ARRÊT MALADIE : CONFIDENTIALITÉ ET DROITS DES AGENTS

L’UNSA constate que de plus en plus d’agents se voient demander de prévenir personnellement leur hiérarchie avant un arrêt maladie, parfois même d’appeler directement un cadre, d’expliquer leur état de santé ou de transmettre des informations médicales. Ce rappel est nécessaire : un agent doit justifier son absence, mais il n’a pas à justifier médicalement son état de santé auprès de sa hiérarchie.

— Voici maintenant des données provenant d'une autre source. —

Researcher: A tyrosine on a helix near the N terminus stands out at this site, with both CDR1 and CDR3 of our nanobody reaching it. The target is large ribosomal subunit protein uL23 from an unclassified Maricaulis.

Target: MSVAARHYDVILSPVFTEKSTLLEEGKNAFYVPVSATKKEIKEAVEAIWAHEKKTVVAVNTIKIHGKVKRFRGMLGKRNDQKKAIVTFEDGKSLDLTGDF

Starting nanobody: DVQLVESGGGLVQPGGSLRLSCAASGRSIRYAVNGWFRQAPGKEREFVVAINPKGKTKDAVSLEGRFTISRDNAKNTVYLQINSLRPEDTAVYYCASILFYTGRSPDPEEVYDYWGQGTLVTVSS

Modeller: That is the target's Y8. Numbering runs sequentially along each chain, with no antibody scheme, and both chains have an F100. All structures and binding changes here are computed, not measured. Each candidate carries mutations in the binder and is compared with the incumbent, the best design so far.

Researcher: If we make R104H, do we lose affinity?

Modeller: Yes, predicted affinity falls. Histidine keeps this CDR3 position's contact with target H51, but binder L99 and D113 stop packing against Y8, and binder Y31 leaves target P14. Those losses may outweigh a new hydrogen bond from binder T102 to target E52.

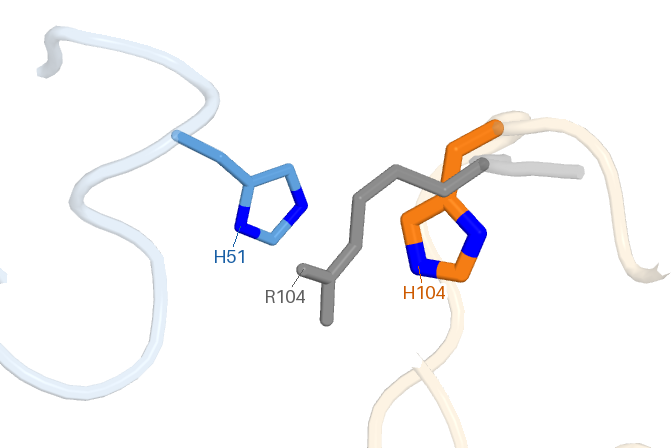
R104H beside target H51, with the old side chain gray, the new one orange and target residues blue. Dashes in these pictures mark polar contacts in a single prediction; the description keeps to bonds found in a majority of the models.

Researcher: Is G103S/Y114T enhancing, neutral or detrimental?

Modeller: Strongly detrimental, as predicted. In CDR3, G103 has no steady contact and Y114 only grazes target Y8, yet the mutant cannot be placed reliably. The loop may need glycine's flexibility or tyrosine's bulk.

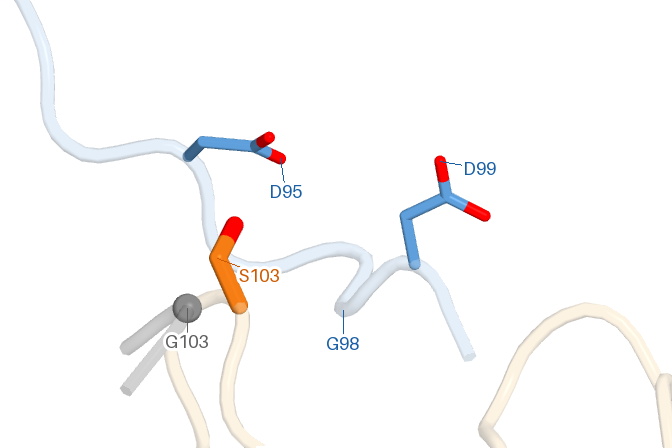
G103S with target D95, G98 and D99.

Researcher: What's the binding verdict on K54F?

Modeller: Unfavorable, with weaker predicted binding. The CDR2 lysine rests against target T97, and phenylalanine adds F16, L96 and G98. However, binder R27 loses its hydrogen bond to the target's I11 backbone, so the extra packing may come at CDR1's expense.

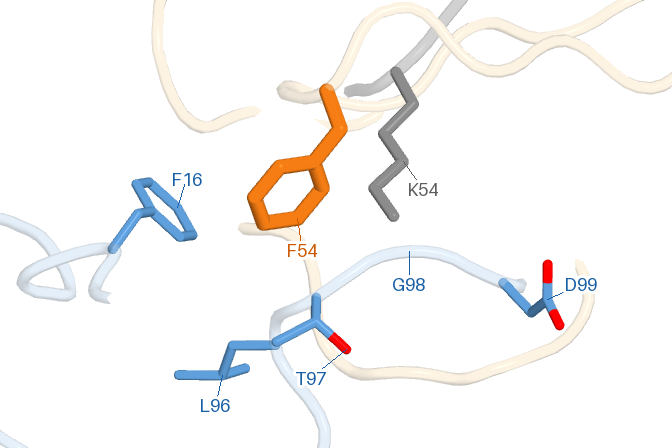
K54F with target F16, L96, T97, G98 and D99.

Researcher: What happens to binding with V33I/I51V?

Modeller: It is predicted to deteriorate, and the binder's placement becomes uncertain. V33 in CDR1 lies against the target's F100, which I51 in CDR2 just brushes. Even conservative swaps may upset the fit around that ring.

Ce qui relève du fonctionnement normal

En cas d’arrêt maladie, l’agent doit informer son employeur de son absence dans un délai raisonnable, transmettre son arrêt maladie dans le délai réglementaire et respecter les procédures administratives prévues.

Cette information permet au service de s’organiser. Elle ne donne pas pour autant le droit à l’encadrement de demander des explications médicales.

Ce qui ne peut pas être exigé

La hiérarchie ne peut pas imposer à un agent malade de détailler son état de santé, de communiquer le motif médical de son arrêt, de transmettre le volet médical à l’encadrement ou de se justifier sur sa pathologie.

Elle ne peut pas non plus faire pression sur un agent pour qu’il « trouve un remplaçant » ou qu’il « s’organise lui-même » alors qu’il est en arrêt ou en situation de fragilité.

Être malade n’est pas une faute.
Être absent avec un justificatif médical n’est pas un manquement professionnel.

Confidentialité : à qui transmettre l’arrêt ?

Les justificatifs et arrêts maladie doivent être transmis selon la procédure administrative prévue, notamment au SLRH ou au service RH habilité à les traiter, dans les délais réglementaires.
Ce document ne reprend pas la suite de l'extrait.